Yelp is probably the most aggressive among its peers at enforcing its business review guidelines, which also happen to be the most onerous guidelines of any local search engine. Yelp's filtering is so aggressive that one in five reviews written on Yelp never shows up on the site!

To sum up those guidelines:

  • Don't ask anyone to review your business on Yelp.
  • Don't ask anyone to review your business on Yelp.
  • Don't ask anyone to review your business on Yelp.

O ye business owner who disobeys those guidelines, beware! You run the risk of a public shaming.

Although Yelp's guidelines are considerably more strict than its peers', Google+ is not far behind in stringency. However, many local search engines are far less prickly about soliciting reviews from customers—or even incentivizing them—and some (including Google) have evenengaged in this behavior themselves.

For those who have been caught in the Google+ review filter, Mike Blumenthal has covered your travails par excellence and has authored a very reasonable response. Miriam Ellis and Joy Hawkins have also given excellent advice on this front.

The review filters of the future

While the search engines may throttle their level of filtering from time to time, the review filter is a local search institution that is here to stay.

The primary methods of these filters, though, will change pretty dramatically. Rather than judging a review by its content or looking at website behavior (such as how many reviews a user has left for other businesses), the explosion in smartphone adoption is enabling a couple of far less easily manipulated criteria to judge the veracity of a review:

  • Any local search platform operated by a handset maker (like Google, Apple, Microsoft, Nokia) could register the device ID at the time of review and tie it to a bona fide human being.
  • Any local search platform that has implemented mobile payment processing (like Google, Apple, any Square or PayPal Here partner) could disable the ability for a user to leave a review of a retail-category business unless he or she had completed a transaction at the storefront.

Even for platforms without handsets or a payment processing advantage, requiring location-awareness for users of mobile applications prior to leaving a review seems like a no-brainer—which Yelp has already implemented, and Google may be well on its way to doing.

For those sites that are more desktop-dependent, widespread adoption of primary social logins (Google+, Facebook, Twitter, etc.) could lead to a baked-in layer of spam-fighting.

As Eric Schmidt recently said:

Within search results, information tied to verified online profiles will be ranked higher than content without such verification, which will result in most users naturally clicking on the top (verified) results. The true cost of remaining anonymous, then, might be irrelevance.

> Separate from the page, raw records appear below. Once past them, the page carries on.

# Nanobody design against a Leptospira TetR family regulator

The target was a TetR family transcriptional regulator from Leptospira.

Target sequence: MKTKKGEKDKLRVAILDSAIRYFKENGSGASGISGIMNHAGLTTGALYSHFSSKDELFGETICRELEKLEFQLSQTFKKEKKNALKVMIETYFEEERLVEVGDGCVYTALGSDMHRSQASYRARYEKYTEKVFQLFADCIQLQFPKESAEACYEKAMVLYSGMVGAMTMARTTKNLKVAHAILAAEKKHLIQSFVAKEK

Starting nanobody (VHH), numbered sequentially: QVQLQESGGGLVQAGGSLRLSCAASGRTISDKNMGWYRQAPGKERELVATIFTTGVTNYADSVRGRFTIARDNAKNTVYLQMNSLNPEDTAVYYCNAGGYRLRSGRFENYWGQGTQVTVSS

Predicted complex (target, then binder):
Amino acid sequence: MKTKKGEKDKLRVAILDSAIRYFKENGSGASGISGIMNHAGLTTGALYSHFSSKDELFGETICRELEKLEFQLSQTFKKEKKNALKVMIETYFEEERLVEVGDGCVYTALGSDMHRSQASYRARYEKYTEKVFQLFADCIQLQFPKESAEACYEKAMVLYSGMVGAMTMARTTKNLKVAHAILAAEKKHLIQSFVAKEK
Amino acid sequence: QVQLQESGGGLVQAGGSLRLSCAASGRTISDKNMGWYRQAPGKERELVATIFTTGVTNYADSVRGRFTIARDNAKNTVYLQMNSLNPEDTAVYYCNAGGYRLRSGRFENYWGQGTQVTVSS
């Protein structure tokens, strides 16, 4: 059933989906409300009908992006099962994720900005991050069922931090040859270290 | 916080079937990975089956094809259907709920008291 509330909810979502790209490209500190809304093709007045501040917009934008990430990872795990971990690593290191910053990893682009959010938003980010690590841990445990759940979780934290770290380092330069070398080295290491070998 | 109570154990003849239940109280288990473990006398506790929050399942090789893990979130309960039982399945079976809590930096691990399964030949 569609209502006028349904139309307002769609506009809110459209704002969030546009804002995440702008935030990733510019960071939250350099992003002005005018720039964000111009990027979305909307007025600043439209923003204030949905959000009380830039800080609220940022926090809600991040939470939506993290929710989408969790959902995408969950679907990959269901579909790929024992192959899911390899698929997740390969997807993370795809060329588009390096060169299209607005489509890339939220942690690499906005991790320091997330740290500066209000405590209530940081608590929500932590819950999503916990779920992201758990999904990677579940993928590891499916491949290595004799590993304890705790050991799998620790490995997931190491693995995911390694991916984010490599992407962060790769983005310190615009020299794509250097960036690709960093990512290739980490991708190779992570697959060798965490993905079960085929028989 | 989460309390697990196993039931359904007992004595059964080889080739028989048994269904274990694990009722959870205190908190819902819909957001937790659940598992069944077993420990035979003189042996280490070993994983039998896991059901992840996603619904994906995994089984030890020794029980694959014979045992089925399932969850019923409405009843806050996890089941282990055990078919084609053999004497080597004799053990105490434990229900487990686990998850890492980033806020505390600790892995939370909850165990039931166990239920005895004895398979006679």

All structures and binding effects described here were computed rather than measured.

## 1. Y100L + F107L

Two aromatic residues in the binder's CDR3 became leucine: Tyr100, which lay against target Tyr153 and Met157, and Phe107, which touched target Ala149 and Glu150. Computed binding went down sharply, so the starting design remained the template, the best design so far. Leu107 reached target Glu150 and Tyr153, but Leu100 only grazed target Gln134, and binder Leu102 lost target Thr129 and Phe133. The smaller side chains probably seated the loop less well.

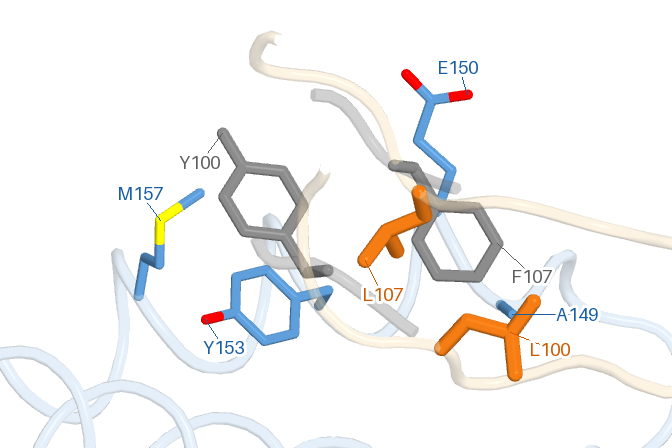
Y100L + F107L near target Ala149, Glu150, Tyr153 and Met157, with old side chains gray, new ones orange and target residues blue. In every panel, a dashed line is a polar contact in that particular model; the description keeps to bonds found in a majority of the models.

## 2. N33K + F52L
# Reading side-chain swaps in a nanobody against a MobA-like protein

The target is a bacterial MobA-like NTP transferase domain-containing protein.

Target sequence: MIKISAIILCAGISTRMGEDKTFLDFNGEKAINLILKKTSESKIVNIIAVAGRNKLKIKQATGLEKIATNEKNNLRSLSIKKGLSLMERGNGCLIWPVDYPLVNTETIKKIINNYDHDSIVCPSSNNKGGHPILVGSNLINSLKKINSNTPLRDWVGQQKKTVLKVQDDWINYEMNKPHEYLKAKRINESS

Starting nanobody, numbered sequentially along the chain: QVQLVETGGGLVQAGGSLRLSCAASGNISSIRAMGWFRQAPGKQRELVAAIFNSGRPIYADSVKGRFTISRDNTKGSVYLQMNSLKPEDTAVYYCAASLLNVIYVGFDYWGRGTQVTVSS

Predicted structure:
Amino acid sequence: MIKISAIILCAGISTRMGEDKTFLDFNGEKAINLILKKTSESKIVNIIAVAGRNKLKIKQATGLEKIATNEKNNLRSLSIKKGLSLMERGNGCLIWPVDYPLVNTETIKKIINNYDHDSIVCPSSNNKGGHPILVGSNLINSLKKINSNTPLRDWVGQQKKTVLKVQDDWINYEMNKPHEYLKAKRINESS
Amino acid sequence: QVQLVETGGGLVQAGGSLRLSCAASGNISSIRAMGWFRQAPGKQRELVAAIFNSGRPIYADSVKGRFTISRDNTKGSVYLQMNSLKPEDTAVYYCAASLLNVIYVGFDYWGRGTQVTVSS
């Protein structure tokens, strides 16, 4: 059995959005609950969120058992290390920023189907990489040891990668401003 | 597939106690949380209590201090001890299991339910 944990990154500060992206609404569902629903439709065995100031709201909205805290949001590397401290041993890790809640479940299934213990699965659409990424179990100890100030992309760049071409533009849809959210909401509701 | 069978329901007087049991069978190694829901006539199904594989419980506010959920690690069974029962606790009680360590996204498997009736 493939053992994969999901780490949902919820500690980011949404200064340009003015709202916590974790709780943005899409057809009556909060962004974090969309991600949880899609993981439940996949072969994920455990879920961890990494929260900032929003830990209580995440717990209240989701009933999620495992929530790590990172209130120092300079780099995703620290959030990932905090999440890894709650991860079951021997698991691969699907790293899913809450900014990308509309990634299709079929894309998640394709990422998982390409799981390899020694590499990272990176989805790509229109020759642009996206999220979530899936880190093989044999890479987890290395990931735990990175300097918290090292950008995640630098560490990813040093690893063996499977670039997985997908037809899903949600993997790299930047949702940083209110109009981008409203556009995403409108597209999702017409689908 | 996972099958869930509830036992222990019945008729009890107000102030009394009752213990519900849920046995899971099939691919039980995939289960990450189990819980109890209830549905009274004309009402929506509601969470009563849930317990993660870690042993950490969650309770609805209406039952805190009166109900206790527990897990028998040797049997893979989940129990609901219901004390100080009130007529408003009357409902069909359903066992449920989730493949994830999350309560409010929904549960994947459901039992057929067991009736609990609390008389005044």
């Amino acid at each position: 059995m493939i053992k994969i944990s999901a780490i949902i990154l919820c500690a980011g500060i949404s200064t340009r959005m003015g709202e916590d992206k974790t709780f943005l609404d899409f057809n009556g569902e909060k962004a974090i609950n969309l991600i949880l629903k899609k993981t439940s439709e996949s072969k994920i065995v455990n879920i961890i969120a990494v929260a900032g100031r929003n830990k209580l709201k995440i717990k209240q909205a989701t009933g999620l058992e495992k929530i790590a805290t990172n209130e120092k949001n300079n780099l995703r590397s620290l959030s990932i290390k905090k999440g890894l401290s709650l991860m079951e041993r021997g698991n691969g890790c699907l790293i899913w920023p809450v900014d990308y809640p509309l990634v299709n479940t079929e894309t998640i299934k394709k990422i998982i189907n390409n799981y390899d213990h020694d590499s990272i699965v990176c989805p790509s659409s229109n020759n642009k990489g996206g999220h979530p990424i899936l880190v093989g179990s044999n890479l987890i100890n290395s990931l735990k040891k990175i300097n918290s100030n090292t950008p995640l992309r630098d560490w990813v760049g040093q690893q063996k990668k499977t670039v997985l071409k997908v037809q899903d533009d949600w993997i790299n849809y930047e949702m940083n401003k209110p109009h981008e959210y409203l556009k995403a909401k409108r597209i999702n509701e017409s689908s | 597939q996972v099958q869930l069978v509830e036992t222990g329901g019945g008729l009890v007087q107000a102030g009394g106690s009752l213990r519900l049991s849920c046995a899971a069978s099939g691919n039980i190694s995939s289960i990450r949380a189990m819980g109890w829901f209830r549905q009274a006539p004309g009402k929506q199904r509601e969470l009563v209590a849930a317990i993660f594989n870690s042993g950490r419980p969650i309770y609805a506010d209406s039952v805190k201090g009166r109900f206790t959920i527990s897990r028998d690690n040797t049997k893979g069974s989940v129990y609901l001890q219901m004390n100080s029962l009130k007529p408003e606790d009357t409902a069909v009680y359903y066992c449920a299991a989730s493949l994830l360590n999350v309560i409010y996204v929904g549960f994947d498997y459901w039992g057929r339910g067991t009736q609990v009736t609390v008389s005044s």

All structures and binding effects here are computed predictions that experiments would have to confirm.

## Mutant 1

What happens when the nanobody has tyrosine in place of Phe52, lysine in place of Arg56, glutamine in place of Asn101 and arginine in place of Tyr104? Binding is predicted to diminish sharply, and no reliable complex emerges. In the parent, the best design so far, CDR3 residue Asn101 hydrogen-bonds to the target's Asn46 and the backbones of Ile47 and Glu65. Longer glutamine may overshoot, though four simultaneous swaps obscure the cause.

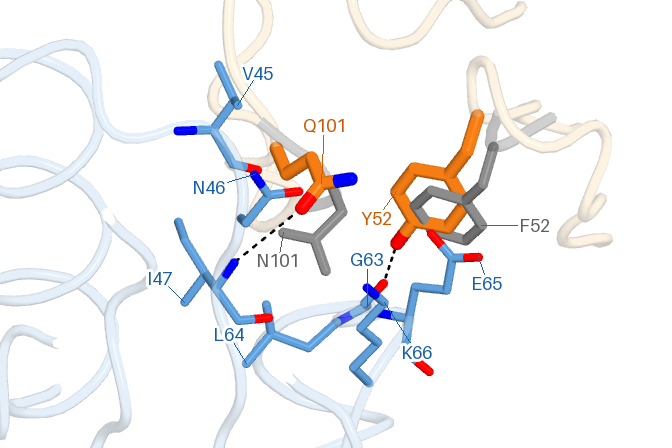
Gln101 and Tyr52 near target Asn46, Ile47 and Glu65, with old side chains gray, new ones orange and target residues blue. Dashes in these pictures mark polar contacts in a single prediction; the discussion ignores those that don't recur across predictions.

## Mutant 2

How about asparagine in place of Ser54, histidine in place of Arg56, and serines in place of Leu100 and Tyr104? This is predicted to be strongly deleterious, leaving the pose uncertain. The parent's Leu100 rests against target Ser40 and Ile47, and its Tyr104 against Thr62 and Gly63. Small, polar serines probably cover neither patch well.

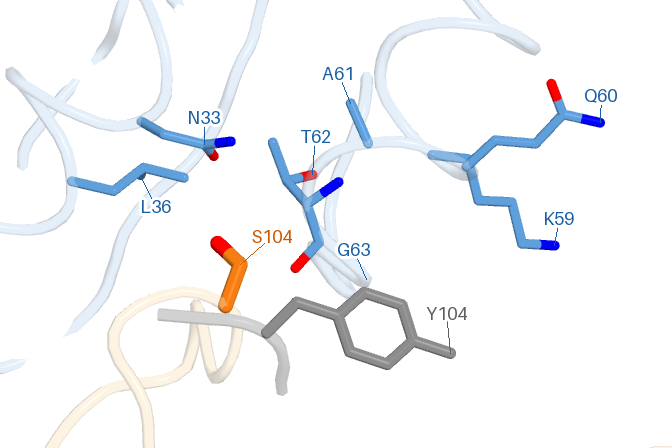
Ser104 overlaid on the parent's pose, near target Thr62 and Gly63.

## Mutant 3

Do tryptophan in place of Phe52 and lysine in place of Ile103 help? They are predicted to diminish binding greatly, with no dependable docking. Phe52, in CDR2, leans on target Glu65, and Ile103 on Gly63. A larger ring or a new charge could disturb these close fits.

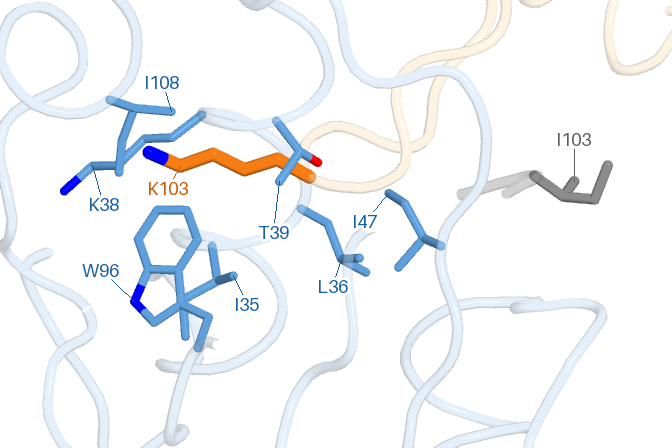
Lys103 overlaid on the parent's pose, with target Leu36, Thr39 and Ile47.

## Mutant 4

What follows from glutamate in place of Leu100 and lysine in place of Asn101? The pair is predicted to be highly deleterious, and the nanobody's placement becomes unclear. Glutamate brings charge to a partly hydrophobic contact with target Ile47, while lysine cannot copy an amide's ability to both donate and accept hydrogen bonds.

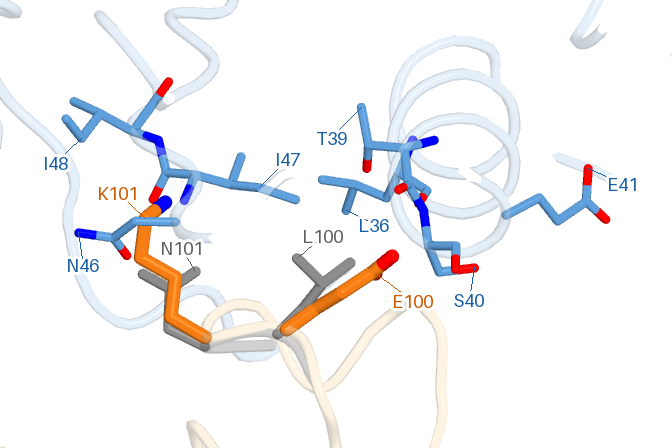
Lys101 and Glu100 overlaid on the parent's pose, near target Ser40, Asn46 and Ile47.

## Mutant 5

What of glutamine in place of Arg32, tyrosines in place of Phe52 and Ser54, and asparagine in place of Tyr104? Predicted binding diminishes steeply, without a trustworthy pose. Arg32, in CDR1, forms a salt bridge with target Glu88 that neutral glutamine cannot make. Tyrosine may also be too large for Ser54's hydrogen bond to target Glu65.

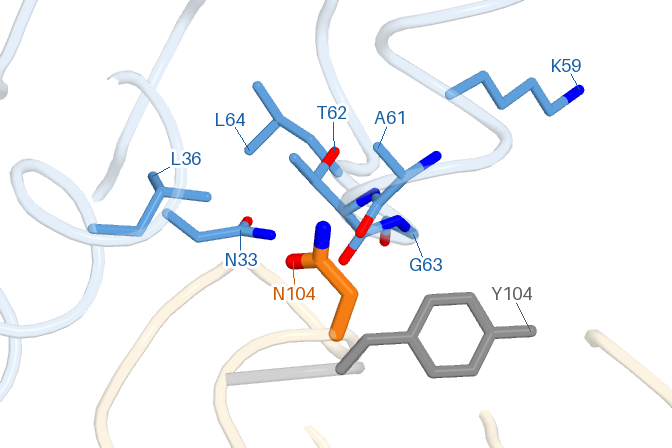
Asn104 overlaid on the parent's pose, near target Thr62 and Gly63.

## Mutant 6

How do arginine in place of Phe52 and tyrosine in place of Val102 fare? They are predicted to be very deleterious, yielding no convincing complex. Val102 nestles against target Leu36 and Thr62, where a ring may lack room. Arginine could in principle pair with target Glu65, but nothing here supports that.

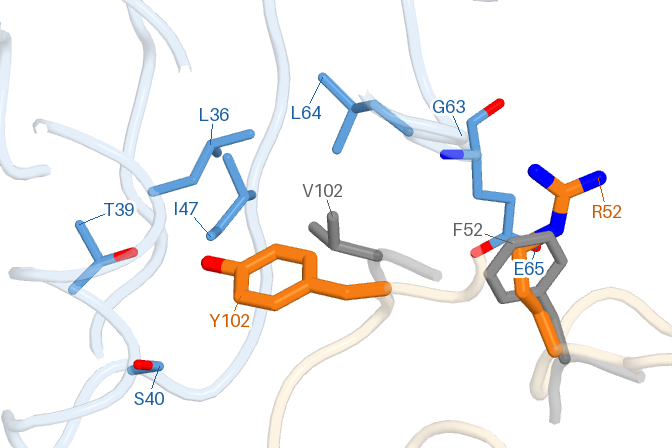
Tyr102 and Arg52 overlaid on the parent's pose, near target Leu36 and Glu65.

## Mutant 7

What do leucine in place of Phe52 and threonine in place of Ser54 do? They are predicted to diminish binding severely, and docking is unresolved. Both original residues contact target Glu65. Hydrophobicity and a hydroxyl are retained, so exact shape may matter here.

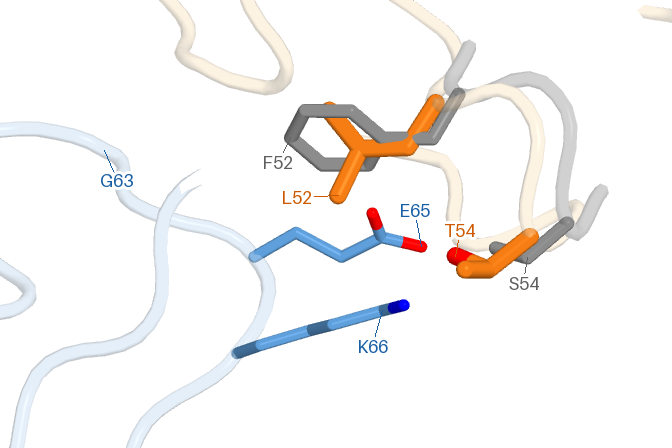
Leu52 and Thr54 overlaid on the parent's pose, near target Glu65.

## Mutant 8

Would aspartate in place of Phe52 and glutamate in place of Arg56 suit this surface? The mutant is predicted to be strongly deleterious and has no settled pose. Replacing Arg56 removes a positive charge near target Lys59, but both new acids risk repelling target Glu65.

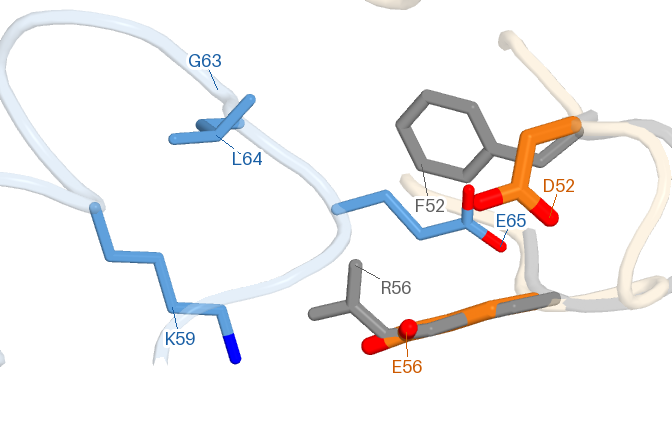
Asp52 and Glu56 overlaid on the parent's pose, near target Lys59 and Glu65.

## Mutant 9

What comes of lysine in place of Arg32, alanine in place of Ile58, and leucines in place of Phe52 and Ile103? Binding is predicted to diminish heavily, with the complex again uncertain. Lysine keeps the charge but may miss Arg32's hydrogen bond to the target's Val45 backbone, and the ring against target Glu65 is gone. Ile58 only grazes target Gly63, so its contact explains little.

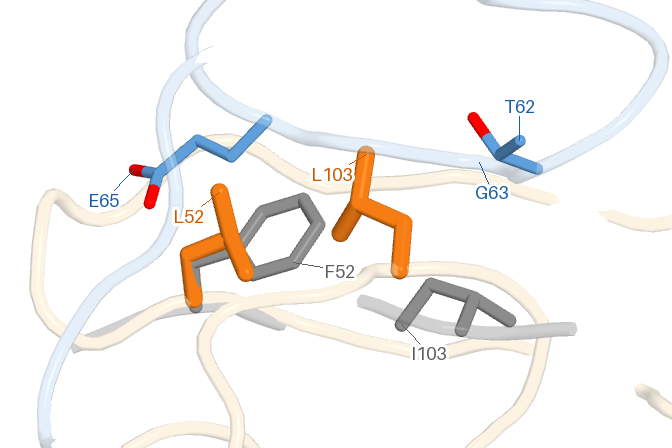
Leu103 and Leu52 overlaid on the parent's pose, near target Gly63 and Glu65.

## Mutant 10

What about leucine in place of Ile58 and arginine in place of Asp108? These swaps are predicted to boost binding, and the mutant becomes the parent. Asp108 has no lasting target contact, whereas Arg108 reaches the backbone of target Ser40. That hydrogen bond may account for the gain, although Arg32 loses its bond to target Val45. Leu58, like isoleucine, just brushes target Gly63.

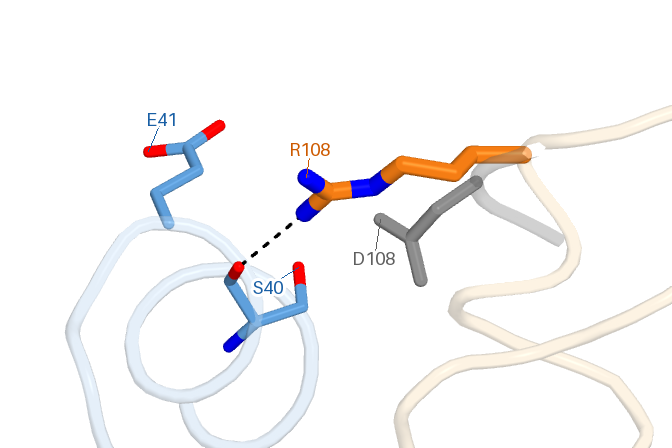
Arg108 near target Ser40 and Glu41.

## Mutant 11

In some industries (e.g., DUI law, plastic surgery, psychology), anonymity may be a prerequisite for any user reviews and these local search platforms may need a Plan B. For most industries, though, requiring some sort of verified social profile would solve a lot of problems.

Facebook has a huge leg up on other social networks based on its knowledge of a user's social connections. Google+, meanwhile, could look at a user's activity across Google's entire range of products (web search, Gmail, YouTube, etc.) to stop spammers in their tracks.

While consumer privacy concerns around these mechanisms for review filtering may arise, many business owners would likely rejoice at a truer, less bug-ridden filtering algorithm and a more accurate, complete representation of their customers' experience.